TASK TO COMPLETE: Whenever a line in the records below contains "minibinder", pick it out.

EXERCISE MATERIAL:
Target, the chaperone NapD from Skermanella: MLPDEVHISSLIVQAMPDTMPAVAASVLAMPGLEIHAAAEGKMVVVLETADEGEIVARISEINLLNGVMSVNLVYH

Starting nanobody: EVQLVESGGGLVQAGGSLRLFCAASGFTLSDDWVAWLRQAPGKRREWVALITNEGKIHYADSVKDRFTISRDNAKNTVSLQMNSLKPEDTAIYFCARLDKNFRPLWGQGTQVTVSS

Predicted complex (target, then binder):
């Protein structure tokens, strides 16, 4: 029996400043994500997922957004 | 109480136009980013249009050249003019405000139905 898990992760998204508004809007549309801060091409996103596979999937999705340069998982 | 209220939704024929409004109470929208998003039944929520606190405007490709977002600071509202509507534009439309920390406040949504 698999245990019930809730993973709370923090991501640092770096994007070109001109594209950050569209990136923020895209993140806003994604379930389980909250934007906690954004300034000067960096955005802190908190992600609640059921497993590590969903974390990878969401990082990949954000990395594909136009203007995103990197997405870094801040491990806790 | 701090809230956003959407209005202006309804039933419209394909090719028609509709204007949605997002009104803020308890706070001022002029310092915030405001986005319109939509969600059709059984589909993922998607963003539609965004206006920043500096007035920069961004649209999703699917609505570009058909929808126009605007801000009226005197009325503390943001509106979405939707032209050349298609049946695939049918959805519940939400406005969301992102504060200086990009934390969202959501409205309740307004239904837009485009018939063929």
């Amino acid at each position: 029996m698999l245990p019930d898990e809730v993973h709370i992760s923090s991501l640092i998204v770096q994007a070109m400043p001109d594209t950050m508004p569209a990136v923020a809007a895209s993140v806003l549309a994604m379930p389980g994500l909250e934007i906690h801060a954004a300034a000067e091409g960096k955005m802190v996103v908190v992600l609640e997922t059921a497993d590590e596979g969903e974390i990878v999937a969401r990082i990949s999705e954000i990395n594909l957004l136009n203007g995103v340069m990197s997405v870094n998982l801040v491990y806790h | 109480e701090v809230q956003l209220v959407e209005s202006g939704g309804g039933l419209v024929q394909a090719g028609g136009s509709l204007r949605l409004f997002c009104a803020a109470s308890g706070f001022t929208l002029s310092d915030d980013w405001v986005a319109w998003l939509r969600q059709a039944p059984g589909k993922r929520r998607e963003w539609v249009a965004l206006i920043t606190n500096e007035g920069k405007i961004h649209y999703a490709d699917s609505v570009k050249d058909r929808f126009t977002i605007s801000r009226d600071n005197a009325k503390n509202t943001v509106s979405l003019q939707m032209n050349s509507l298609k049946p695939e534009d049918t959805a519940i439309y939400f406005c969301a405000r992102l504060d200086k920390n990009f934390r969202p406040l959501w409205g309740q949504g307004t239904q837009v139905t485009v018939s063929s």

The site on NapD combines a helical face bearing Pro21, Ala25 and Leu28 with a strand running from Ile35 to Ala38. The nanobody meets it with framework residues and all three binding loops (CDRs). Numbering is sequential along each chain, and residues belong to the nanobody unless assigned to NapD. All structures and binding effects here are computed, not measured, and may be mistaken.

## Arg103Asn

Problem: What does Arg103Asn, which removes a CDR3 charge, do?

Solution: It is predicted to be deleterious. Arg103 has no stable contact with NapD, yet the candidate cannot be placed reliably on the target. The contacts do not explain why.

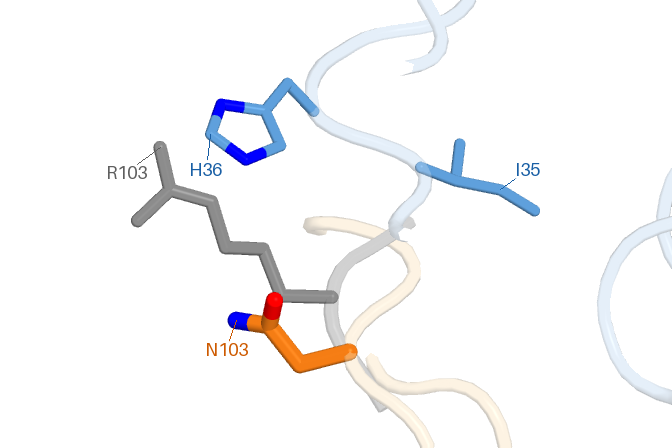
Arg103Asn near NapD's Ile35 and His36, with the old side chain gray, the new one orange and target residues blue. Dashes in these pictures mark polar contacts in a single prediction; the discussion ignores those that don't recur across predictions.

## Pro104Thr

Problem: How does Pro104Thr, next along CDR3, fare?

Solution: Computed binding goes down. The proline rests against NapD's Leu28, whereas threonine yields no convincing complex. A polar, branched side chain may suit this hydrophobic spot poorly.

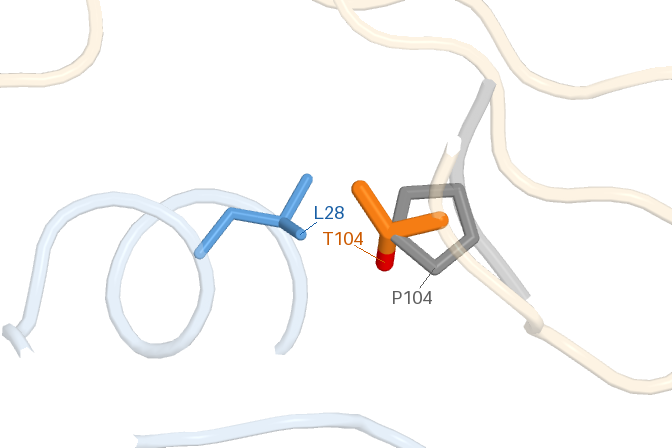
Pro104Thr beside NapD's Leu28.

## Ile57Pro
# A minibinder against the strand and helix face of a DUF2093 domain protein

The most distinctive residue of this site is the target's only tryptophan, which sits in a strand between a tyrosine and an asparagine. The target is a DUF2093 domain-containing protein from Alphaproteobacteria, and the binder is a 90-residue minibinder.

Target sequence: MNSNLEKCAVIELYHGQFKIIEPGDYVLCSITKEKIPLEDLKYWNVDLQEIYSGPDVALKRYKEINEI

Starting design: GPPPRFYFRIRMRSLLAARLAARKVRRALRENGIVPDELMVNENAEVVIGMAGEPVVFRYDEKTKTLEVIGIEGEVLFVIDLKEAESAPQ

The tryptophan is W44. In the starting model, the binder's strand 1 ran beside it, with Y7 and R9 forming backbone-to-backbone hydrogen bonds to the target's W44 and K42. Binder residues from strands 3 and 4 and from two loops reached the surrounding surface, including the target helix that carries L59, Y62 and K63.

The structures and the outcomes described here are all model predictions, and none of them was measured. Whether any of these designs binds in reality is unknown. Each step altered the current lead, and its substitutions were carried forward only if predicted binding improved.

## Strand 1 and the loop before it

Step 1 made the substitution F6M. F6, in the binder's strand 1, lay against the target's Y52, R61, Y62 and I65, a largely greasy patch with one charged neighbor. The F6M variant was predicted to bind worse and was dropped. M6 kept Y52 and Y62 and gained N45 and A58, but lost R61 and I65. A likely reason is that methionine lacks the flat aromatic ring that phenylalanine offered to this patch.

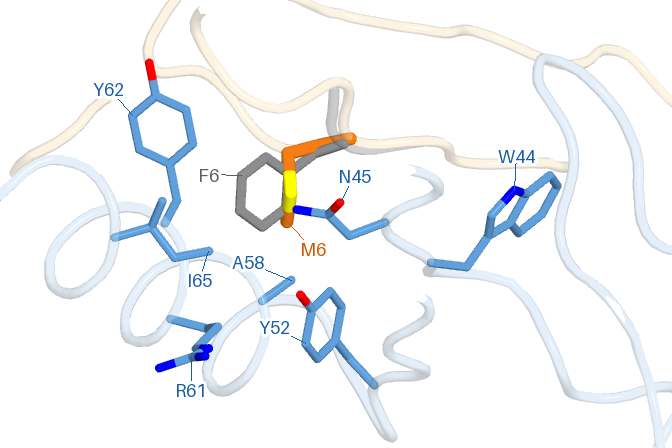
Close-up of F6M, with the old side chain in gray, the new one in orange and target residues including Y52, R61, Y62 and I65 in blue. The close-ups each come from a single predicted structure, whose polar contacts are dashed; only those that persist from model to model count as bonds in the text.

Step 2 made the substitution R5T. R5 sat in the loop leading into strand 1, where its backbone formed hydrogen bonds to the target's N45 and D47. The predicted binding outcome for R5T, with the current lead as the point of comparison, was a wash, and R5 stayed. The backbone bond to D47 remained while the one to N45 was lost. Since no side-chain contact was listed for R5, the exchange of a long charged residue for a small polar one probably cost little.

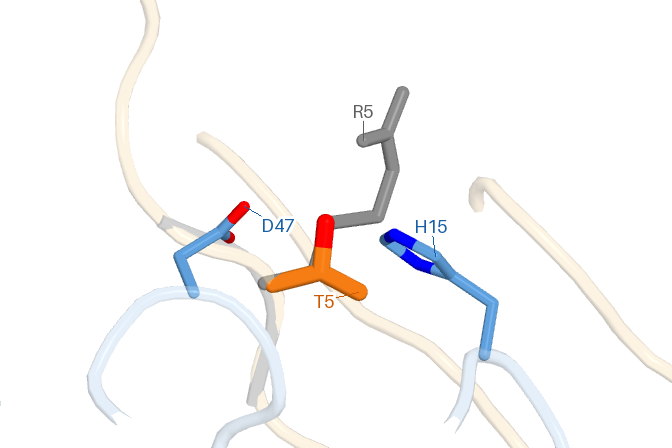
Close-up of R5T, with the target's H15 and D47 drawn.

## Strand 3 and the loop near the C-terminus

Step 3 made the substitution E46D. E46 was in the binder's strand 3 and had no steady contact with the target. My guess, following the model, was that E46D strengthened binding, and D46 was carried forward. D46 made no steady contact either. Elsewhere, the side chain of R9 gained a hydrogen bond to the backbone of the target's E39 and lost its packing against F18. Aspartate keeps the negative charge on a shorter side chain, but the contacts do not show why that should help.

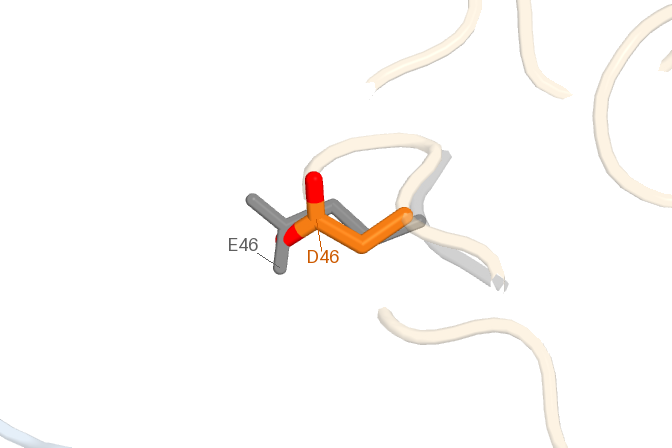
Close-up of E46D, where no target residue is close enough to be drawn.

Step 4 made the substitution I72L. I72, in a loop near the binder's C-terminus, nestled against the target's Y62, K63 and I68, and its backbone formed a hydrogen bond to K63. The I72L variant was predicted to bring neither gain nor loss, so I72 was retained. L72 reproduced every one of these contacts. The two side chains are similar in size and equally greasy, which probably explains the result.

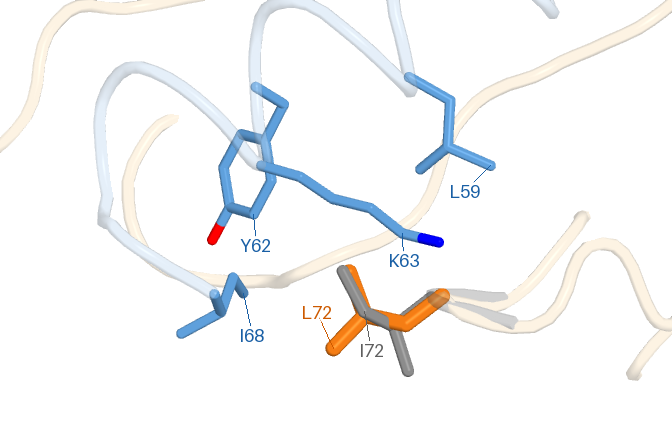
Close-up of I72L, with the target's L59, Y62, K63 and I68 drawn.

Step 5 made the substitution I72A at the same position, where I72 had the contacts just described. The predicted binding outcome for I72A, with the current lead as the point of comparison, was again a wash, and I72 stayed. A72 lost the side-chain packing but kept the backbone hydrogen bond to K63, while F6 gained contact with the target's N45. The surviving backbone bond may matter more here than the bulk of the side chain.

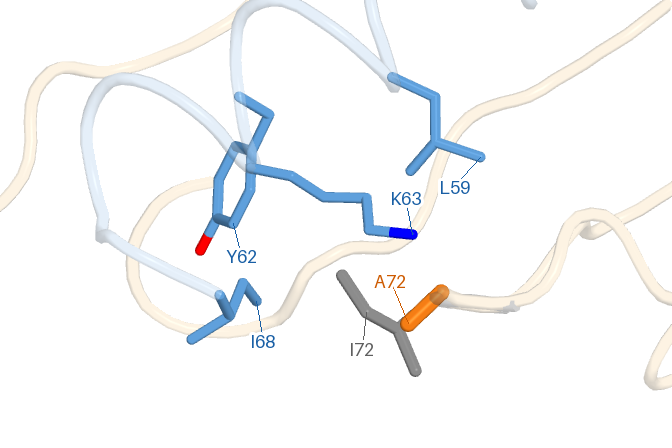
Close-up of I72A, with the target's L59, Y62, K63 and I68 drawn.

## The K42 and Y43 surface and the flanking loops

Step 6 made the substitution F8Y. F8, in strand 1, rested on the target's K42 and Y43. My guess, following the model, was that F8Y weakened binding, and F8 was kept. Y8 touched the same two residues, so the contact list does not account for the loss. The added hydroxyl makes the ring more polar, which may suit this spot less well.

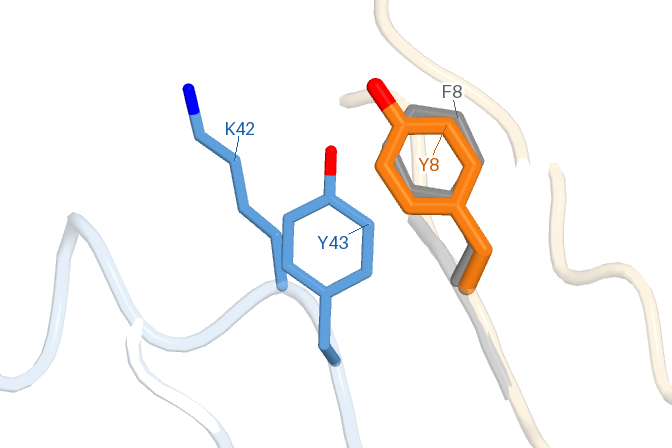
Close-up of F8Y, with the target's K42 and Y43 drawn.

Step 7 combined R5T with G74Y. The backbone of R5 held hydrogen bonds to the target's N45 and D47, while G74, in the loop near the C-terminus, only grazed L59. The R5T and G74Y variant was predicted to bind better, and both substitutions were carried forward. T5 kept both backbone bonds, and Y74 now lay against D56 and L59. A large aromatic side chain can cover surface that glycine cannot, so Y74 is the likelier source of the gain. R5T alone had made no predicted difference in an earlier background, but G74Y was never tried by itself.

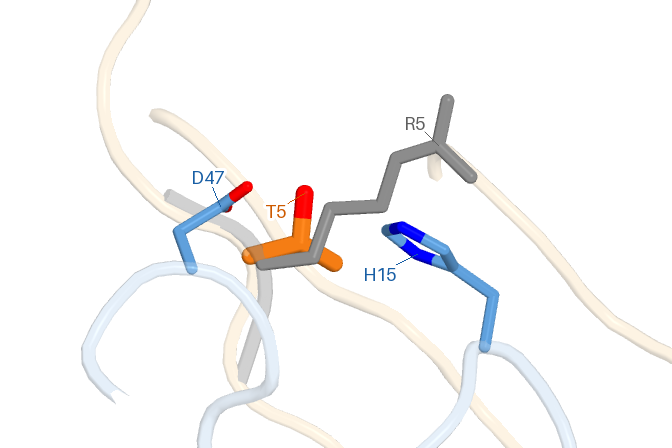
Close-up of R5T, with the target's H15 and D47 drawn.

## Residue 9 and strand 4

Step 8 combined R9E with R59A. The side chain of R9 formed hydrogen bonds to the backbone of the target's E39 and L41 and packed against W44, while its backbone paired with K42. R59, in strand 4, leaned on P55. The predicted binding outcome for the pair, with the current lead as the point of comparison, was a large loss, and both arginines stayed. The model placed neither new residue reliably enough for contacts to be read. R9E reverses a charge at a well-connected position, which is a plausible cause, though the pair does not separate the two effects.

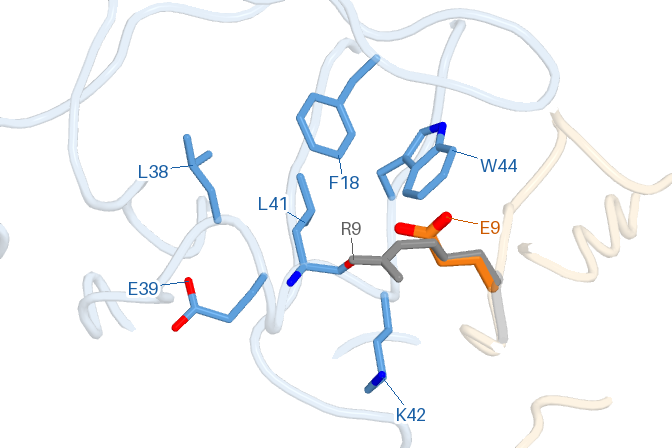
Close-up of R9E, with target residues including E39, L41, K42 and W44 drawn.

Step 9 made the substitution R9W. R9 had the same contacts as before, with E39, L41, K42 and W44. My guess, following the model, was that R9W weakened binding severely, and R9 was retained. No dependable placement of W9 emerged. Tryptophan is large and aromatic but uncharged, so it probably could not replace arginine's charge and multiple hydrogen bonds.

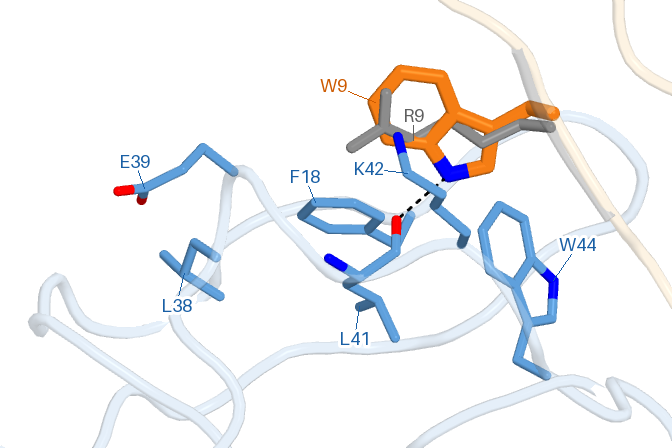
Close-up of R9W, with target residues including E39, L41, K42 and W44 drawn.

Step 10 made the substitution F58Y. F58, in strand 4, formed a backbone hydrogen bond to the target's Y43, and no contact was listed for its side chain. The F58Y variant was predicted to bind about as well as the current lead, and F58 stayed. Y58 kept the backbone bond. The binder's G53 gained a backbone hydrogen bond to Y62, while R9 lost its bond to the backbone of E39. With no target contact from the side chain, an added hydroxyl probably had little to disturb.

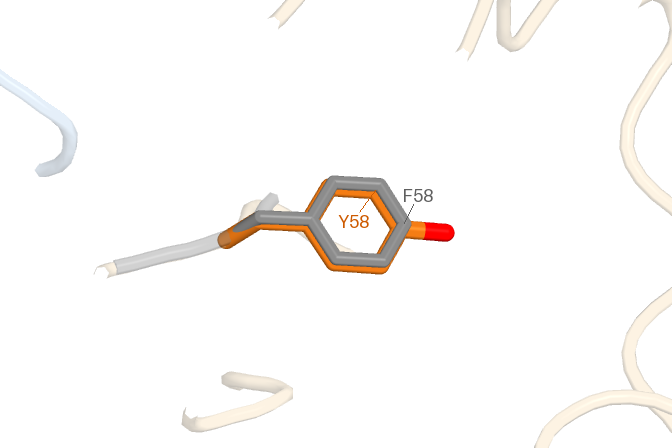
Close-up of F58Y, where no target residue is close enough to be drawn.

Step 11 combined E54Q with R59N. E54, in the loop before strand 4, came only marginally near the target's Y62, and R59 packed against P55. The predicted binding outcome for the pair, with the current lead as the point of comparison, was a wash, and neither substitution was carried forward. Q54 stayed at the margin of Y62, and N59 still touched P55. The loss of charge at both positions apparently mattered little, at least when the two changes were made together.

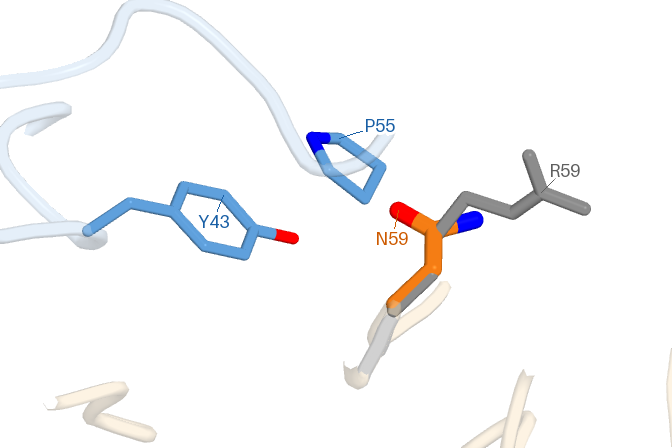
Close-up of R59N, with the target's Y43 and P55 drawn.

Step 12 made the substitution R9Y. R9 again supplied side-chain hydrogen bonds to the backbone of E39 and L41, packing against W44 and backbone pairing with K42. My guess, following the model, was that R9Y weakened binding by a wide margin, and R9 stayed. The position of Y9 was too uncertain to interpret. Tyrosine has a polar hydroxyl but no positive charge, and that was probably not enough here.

YOUR SOLUTION:
# A minibinder against the strand and helix face of a DUF2093 domain protein
The most distinctive residue of this site is the target's only tryptophan, which sits in a strand between a tyrosine and an asparagine. The target is a DUF2093 domain-containing protein from Alphaproteobacteria, and the binder is a 90-residue minibinder.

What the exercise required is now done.